An anonymous commenter put a comment on this post last night in order to draw attention to Brian Rosen's article about a concert Bernard Zaslav attended in San Francisco. Rosen is responsible for the term ViolaGate (whatever that means), and I imagine that he posted his second-hand report of the concert in order to get some chuckles from people who enjoy telling viola jokes, and still consider violists buffoons. Bernie is a very close friend of mine, and I feel a need to add my voice to his defense.

The story, in a nutshell, is that a few friends of Bernie's were playing a concert in San Francisco. They got him tickets in the front row, knowing that the extreme vertigo he was experiencing as a result of a fall he had almost two weeks ago made it difficult for him to move around steadily. This was probably his first time out since his fall, and certainly his first concert. He came with a cane, which he stashed under his seat.

The first part of the concert was interesting for him (and probably for the rest of the audience as well), and the idea of electronics presented in the advertisement for the concert did not present any high decibel worries. There were no warnings that people seated in the front rows might want to wear earplugs. Bernie probably expected electronics in the manner of Babbitt, a composer he knew very well and respects a great deal.

When the piece for viola and electronics began, the decibel level was extremely high, and Bernie and his wife, who were sitting directly in front of the speakers (who knew?) were directly in the line of fire. (Kenneth Woods describes the difference between acoustic directional sound and electronic directional sound here.)

Bernie wanted to leave, but he was unable to find his cane in the totally darkened room. He was in extreme pain from what was coming out of the speakers. Do you think, with his vertigo, he should have tried to escape caneless and risk fall again? At 85, falling is never a good thing. I suppose people who target their music to a "rock" audience don't consider that their audience might happen to have people who have a completely different experience of "new music" in the house.

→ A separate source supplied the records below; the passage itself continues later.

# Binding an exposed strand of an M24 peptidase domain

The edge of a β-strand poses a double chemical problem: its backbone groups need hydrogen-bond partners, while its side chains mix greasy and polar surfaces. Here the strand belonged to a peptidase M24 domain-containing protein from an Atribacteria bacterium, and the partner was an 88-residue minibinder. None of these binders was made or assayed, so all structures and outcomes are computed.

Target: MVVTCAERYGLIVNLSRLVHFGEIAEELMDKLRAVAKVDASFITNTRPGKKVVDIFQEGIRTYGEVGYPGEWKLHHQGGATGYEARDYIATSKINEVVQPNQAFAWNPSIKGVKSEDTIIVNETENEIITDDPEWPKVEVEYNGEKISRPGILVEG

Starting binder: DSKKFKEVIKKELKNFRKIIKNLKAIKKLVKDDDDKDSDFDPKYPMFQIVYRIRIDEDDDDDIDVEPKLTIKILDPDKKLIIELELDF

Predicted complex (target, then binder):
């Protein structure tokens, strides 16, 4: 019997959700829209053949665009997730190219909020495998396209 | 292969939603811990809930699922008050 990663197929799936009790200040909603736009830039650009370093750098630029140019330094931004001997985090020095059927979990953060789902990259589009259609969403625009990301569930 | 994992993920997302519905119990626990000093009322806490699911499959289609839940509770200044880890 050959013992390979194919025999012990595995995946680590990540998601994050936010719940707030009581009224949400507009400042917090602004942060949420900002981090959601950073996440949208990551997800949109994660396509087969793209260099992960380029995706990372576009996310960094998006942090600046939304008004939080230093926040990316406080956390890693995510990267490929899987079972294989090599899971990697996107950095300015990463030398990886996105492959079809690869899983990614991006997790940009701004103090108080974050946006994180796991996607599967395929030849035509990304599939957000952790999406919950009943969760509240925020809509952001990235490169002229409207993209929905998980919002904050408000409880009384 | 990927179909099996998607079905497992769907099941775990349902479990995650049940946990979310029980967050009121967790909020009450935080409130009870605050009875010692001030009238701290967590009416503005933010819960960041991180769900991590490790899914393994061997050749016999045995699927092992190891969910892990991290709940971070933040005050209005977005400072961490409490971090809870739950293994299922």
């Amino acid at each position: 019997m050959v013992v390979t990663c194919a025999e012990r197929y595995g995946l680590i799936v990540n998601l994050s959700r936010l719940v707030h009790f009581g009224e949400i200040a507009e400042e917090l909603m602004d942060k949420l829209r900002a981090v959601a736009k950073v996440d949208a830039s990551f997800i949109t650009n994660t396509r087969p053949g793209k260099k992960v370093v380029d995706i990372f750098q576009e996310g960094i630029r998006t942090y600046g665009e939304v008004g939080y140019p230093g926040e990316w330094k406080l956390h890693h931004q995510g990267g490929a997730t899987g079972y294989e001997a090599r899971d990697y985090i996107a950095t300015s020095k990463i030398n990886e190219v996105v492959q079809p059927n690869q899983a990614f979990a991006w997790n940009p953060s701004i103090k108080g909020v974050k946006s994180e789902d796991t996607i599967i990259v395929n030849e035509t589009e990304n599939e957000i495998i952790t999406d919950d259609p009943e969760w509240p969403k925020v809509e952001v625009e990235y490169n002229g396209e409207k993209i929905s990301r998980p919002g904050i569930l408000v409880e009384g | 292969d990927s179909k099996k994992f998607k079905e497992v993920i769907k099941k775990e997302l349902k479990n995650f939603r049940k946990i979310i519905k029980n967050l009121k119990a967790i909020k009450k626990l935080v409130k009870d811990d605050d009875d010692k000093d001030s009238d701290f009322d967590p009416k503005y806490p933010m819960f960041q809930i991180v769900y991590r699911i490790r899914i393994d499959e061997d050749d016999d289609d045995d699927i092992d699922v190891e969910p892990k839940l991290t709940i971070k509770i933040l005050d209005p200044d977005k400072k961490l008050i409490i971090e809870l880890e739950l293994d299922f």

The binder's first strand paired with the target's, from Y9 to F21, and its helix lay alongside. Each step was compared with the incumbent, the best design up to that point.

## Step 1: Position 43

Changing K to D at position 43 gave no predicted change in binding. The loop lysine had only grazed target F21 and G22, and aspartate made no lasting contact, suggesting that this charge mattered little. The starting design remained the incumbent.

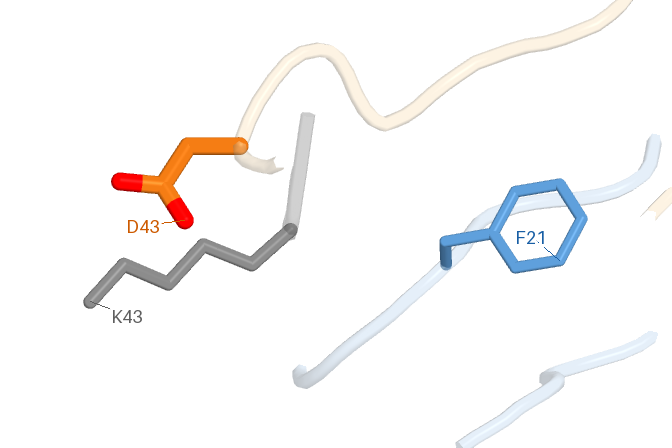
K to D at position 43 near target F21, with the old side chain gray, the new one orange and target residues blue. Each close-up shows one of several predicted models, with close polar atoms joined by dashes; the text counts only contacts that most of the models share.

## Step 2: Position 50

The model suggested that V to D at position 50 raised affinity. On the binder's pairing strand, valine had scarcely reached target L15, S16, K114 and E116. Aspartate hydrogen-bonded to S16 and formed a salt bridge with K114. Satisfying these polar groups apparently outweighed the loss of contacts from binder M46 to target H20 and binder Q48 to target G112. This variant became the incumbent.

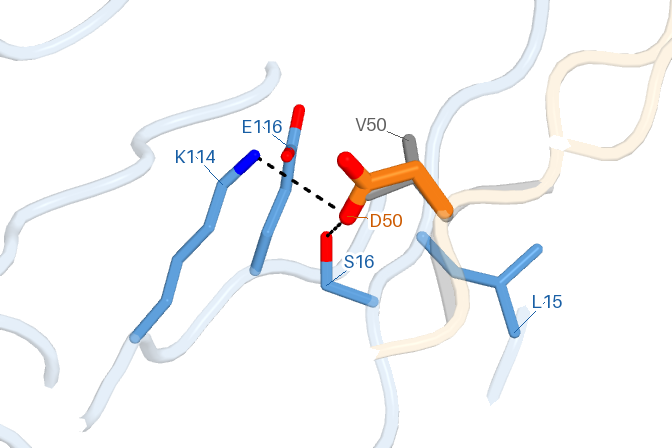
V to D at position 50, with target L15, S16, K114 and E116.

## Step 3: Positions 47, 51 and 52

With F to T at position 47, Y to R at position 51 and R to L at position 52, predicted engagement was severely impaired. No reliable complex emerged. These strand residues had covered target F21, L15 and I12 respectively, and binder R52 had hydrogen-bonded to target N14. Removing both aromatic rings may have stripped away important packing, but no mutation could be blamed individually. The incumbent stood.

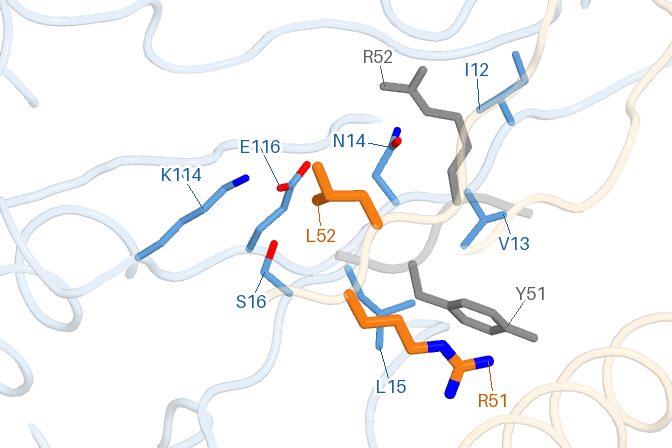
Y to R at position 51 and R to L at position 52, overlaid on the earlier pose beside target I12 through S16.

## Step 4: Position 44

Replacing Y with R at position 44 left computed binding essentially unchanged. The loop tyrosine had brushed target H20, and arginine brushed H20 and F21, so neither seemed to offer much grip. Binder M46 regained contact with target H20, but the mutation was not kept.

The person performing seemed to hear Bernie loud and clear (I guess it's because the speakers were not pointed at him). He had no reason to smash his viola (how much damage was done anyway?). Why, in this case, is an 85-year-old musical icon with mobility issues considered to be the person at fault, while a young "nomadic musician, recording artist, and music technologist" making his debut in San Francisco is gaining sympathy from the twitteringsof the internet audience.